Recorded data below:

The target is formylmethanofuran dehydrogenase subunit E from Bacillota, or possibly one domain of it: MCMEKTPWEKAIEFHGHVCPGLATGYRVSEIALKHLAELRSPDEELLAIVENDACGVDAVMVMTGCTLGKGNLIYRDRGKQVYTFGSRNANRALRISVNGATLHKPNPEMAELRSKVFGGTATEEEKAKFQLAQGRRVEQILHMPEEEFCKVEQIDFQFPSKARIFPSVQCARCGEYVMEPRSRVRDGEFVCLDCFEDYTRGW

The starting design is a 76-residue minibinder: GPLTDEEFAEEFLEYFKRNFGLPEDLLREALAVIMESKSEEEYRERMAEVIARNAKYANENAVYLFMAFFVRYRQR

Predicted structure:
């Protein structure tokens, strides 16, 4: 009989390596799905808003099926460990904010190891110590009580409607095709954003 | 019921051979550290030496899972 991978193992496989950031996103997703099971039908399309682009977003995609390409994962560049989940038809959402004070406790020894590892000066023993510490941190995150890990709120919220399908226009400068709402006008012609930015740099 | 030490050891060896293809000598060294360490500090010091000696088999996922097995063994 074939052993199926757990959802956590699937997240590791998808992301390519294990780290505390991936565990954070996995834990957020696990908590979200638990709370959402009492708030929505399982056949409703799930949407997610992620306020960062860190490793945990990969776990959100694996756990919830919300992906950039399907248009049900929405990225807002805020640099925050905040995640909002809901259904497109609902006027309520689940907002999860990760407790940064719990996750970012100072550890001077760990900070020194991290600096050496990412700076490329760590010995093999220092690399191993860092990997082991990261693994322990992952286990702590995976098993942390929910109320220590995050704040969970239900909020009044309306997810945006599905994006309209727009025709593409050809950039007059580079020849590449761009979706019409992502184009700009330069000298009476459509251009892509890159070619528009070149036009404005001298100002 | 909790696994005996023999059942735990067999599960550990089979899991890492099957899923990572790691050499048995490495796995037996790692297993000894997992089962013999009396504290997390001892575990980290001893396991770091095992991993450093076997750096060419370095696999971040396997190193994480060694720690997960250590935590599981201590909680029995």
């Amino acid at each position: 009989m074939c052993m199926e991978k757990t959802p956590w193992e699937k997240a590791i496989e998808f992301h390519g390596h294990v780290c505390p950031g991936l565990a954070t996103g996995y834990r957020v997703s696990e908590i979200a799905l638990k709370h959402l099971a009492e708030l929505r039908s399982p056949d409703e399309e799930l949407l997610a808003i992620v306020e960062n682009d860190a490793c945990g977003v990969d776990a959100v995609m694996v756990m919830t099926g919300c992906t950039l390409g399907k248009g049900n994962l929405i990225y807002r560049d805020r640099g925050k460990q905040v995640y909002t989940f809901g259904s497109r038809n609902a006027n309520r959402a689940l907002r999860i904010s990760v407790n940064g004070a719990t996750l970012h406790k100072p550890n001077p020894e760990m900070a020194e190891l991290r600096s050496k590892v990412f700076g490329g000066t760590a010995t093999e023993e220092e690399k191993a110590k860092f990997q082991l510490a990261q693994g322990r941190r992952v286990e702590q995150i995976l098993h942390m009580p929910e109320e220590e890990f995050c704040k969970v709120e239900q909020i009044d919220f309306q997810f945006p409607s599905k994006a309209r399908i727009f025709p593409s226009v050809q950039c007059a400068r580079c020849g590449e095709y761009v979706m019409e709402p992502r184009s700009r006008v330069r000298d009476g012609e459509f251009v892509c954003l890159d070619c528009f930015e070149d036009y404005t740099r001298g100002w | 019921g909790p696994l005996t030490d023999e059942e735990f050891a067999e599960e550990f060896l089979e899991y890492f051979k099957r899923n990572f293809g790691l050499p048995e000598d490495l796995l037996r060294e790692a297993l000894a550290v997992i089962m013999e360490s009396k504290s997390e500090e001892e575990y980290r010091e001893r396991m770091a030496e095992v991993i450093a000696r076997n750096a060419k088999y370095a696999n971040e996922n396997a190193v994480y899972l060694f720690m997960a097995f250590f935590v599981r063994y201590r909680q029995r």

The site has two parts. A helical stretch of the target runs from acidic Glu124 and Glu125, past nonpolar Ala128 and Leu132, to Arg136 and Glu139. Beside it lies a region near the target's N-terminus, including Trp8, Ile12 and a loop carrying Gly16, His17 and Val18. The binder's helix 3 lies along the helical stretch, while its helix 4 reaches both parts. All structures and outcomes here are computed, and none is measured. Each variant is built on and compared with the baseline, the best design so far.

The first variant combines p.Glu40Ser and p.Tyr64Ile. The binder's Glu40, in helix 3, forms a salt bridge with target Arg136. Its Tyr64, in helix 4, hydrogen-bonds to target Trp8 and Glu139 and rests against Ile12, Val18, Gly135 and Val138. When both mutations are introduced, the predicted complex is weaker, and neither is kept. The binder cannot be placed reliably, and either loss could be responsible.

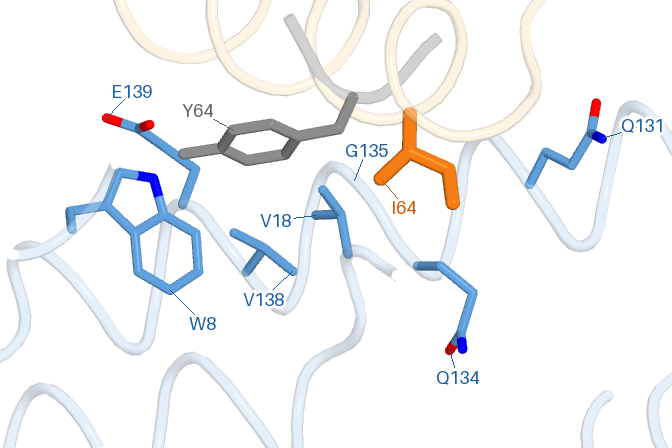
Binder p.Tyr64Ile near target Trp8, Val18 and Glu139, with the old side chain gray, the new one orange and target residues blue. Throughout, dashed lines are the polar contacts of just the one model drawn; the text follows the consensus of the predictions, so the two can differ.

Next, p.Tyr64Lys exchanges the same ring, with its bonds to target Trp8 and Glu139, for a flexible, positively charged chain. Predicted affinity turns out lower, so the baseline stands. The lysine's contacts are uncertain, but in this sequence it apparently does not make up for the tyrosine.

End of Recorded data.

▸ **Brief**
Give back exactly the lines from the one containing "Binder p.Tyr64Ile near" to the end of the material, both ends included.

▸ **Response to the exercise**
Binder p.Tyr64Ile near target Trp8, Val18 and Glu139, with the old side chain gray, the new one orange and target residues blue. Throughout, dashed lines are the polar contacts of just the one model drawn; the text follows the consensus of the predictions, so the two can differ.

Next, p.Tyr64Lys exchanges the same ring, with its bonds to target Trp8 and Glu139, for a flexible, positively charged chain. Predicted affinity turns out lower, so the baseline stands. The lysine's contacts are uncertain, but in this sequence it apparently does not make up for the tyrosine.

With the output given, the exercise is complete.